Task description: What is needed is a verbatim copy of all the records.

━━━ Dataset extract

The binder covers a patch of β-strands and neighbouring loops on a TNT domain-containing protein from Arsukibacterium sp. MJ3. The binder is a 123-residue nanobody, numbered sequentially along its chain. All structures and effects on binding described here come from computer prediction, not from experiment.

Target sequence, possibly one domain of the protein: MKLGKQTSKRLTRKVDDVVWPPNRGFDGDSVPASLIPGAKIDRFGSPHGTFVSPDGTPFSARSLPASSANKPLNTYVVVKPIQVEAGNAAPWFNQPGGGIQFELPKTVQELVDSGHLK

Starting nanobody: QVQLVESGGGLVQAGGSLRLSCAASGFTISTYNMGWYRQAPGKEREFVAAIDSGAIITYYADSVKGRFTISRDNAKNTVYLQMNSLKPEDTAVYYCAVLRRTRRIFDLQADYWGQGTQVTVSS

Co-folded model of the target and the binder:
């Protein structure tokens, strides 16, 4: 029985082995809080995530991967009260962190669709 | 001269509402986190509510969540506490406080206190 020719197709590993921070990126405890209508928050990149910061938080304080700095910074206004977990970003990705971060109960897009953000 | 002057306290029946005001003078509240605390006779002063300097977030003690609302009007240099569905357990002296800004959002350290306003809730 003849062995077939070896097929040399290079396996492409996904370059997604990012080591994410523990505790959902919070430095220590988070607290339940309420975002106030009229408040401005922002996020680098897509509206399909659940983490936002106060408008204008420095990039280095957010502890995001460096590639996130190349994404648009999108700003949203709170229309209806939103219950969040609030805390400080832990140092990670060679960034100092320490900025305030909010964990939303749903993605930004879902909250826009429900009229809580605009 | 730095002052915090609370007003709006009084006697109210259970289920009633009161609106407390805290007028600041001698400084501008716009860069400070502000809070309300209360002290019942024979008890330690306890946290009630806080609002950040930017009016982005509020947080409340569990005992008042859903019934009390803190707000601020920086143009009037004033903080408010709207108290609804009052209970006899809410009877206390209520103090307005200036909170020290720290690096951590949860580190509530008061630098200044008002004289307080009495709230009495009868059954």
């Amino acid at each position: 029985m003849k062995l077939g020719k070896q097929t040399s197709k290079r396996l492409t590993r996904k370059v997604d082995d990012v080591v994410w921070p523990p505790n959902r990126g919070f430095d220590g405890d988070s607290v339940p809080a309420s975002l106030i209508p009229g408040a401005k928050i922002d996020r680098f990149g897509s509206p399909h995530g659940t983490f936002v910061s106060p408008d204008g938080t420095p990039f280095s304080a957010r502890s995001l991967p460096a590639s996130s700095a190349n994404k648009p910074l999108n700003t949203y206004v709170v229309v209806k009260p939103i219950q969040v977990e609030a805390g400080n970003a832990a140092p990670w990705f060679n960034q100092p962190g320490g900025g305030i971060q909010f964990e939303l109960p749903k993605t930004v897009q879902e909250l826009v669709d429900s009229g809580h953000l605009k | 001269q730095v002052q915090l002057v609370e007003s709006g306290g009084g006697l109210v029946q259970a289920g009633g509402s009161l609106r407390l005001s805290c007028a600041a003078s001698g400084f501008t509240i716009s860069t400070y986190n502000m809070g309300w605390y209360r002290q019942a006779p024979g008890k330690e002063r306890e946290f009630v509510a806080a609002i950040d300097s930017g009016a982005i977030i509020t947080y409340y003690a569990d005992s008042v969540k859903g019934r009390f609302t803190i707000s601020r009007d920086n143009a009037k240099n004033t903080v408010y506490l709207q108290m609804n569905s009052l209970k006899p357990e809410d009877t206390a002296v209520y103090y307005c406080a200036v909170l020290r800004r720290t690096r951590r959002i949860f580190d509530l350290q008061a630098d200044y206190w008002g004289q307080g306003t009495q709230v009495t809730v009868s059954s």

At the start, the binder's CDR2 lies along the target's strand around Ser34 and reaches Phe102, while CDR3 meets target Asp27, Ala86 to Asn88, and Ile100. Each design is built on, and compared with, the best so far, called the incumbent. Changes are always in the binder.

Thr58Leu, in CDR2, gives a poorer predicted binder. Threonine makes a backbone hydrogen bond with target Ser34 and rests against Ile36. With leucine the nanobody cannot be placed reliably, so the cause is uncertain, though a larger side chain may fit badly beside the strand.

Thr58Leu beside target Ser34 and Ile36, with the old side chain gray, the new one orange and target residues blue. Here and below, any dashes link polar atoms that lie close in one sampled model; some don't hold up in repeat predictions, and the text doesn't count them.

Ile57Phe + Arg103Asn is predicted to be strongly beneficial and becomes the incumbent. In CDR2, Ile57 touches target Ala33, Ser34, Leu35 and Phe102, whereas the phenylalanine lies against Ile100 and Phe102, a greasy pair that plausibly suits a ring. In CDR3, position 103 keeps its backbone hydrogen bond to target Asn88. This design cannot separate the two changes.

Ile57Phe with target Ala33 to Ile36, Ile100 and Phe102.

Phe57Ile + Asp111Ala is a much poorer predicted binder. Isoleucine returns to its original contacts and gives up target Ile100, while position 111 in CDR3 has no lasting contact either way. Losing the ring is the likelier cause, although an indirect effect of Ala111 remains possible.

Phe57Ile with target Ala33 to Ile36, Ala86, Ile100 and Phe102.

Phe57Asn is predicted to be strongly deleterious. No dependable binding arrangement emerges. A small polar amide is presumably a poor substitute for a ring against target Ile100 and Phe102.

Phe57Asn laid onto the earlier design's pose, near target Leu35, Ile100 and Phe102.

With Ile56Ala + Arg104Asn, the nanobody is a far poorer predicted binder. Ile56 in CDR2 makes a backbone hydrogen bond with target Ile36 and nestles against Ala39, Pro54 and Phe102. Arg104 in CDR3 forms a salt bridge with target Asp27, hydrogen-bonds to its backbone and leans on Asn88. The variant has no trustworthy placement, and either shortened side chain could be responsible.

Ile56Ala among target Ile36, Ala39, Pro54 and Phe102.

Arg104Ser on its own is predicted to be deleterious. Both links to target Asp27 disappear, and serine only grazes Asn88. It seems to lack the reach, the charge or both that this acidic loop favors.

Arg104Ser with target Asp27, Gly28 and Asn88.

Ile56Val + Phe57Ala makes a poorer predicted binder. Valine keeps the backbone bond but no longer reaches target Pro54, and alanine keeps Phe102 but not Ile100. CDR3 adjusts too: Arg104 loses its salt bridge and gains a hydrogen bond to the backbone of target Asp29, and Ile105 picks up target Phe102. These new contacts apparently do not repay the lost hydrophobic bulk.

━━━━━━

Output below:
The binder covers a patch of β-strands and neighbouring loops on a TNT domain-containing protein from Arsukibacterium sp. MJ3. The binder is a 123-residue nanobody, numbered sequentially along its chain. All structures and effects on binding described here come from computer prediction, not from experiment.

Target sequence, possibly one domain of the protein: MKLGKQTSKRLTRKVDDVVWPPNRGFDGDSVPASLIPGAKIDRFGSPHGTFVSPDGTPFSARSLPASSANKPLNTYVVVKPIQVEAGNAAPWFNQPGGGIQFELPKTVQELVDSGHLK

Starting nanobody: QVQLVESGGGLVQAGGSLRLSCAASGFTISTYNMGWYRQAPGKEREFVAAIDSGAIITYYADSVKGRFTISRDNAKNTVYLQMNSLKPEDTAVYYCAVLRRTRRIFDLQADYWGQGTQVTVSS

Co-folded model of the target and the binder:
């Protein structure tokens, strides 16, 4: 029985082995809080995530991967009260962190669709 | 001269509402986190509510969540506490406080206190 020719197709590993921070990126405890209508928050990149910061938080304080700095910074206004977990970003990705971060109960897009953000 | 002057306290029946005001003078509240605390006779002063300097977030003690609302009007240099569905357990002296800004959002350290306003809730 003849062995077939070896097929040399290079396996492409996904370059997604990012080591994410523990505790959902919070430095220590988070607290339940309420975002106030009229408040401005922002996020680098897509509206399909659940983490936002106060408008204008420095990039280095957010502890995001460096590639996130190349994404648009999108700003949203709170229309209806939103219950969040609030805390400080832990140092990670060679960034100092320490900025305030909010964990939303749903993605930004879902909250826009429900009229809580605009 | 730095002052915090609370007003709006009084006697109210259970289920009633009161609106407390805290007028600041001698400084501008716009860069400070502000809070309300209360002290019942024979008890330690306890946290009630806080609002950040930017009016982005509020947080409340569990005992008042859903019934009390803190707000601020920086143009009037004033903080408010709207108290609804009052209970006899809410009877206390209520103090307005200036909170020290720290690096951590949860580190509530008061630098200044008002004289307080009495709230009495009868059954």
């Amino acid at each position: 029985m003849k062995l077939g020719k070896q097929t040399s197709k290079r396996l492409t590993r996904k370059v997604d082995d990012v080591v994410w921070p523990p505790n959902r990126g919070f430095d220590g405890d988070s607290v339940p809080a309420s975002l106030i209508p009229g408040a401005k928050i922002d996020r680098f990149g897509s509206p399909h995530g659940t983490f936002v910061s106060p408008d204008g938080t420095p990039f280095s304080a957010r502890s995001l991967p460096a590639s996130s700095a190349n994404k648009p910074l999108n700003t949203y206004v709170v229309v209806k009260p939103i219950q969040v977990e609030a805390g400080n970003a832990a140092p990670w990705f060679n960034q100092p962190g320490g900025g305030i971060q909010f964990e939303l109960p749903k993605t930004v897009q879902e909250l826009v669709d429900s009229g809580h953000l605009k | 001269q730095v002052q915090l002057v609370e007003s709006g306290g009084g006697l109210v029946q259970a289920g009633g509402s009161l609106r407390l005001s805290c007028a600041a003078s001698g400084f501008t509240i716009s860069t400070y986190n502000m809070g309300w605390y209360r002290q019942a006779p024979g008890k330690e002063r306890e946290f009630v509510a806080a609002i950040d300097s930017g009016a982005i977030i509020t947080y409340y003690a569990d005992s008042v969540k859903g019934r009390f609302t803190i707000s601020r009007d920086n143009a009037k240099n004033t903080v408010y506490l709207q108290m609804n569905s009052l209970k006899p357990e809410d009877t206390a002296v209520y103090y307005c406080a200036v909170l020290r800004r720290t690096r951590r959002i949860f580190d509530l350290q008061a630098d200044y206190w008002g004289q307080g306003t009495q709230v009495t809730v009868s059954s």

At the start, the binder's CDR2 lies along the target's strand around Ser34 and reaches Phe102, while CDR3 meets target Asp27, Ala86 to Asn88, and Ile100. Each design is built on, and compared with, the best so far, called the incumbent. Changes are always in the binder.

Thr58Leu, in CDR2, gives a poorer predicted binder. Threonine makes a backbone hydrogen bond with target Ser34 and rests against Ile36. With leucine the nanobody cannot be placed reliably, so the cause is uncertain, though a larger side chain may fit badly beside the strand.

Thr58Leu beside target Ser34 and Ile36, with the old side chain gray, the new one orange and target residues blue. Here and below, any dashes link polar atoms that lie close in one sampled model; some don't hold up in repeat predictions, and the text doesn't count them.

Ile57Phe + Arg103Asn is predicted to be strongly beneficial and becomes the incumbent. In CDR2, Ile57 touches target Ala33, Ser34, Leu35 and Phe102, whereas the phenylalanine lies against Ile100 and Phe102, a greasy pair that plausibly suits a ring. In CDR3, position 103 keeps its backbone hydrogen bond to target Asn88. This design cannot separate the two changes.

Ile57Phe with target Ala33 to Ile36, Ile100 and Phe102.

Phe57Ile + Asp111Ala is a much poorer predicted binder. Isoleucine returns to its original contacts and gives up target Ile100, while position 111 in CDR3 has no lasting contact either way. Losing the ring is the likelier cause, although an indirect effect of Ala111 remains possible.

Phe57Ile with target Ala33 to Ile36, Ala86, Ile100 and Phe102.

Phe57Asn is predicted to be strongly deleterious. No dependable binding arrangement emerges. A small polar amide is presumably a poor substitute for a ring against target Ile100 and Phe102.

Phe57Asn laid onto the earlier design's pose, near target Leu35, Ile100 and Phe102.

With Ile56Ala + Arg104Asn, the nanobody is a far poorer predicted binder. Ile56 in CDR2 makes a backbone hydrogen bond with target Ile36 and nestles against Ala39, Pro54 and Phe102. Arg104 in CDR3 forms a salt bridge with target Asp27, hydrogen-bonds to its backbone and leans on Asn88. The variant has no trustworthy placement, and either shortened side chain could be responsible.

Ile56Ala among target Ile36, Ala39, Pro54 and Phe102.

Arg104Ser on its own is predicted to be deleterious. Both links to target Asp27 disappear, and serine only grazes Asn88. It seems to lack the reach, the charge or both that this acidic loop favors.

Arg104Ser with target Asp27, Gly28 and Asn88.

Ile56Val + Phe57Ala makes a poorer predicted binder. Valine keeps the backbone bond but no longer reaches target Pro54, and alanine keeps Phe102 but not Ile100. CDR3 adjusts too: Arg104 loses its salt bridge and gains a hydrogen bond to the backbone of target Asp29, and Ile105 picks up target Phe102. These new contacts apparently do not repay the lost hydrophobic bulk.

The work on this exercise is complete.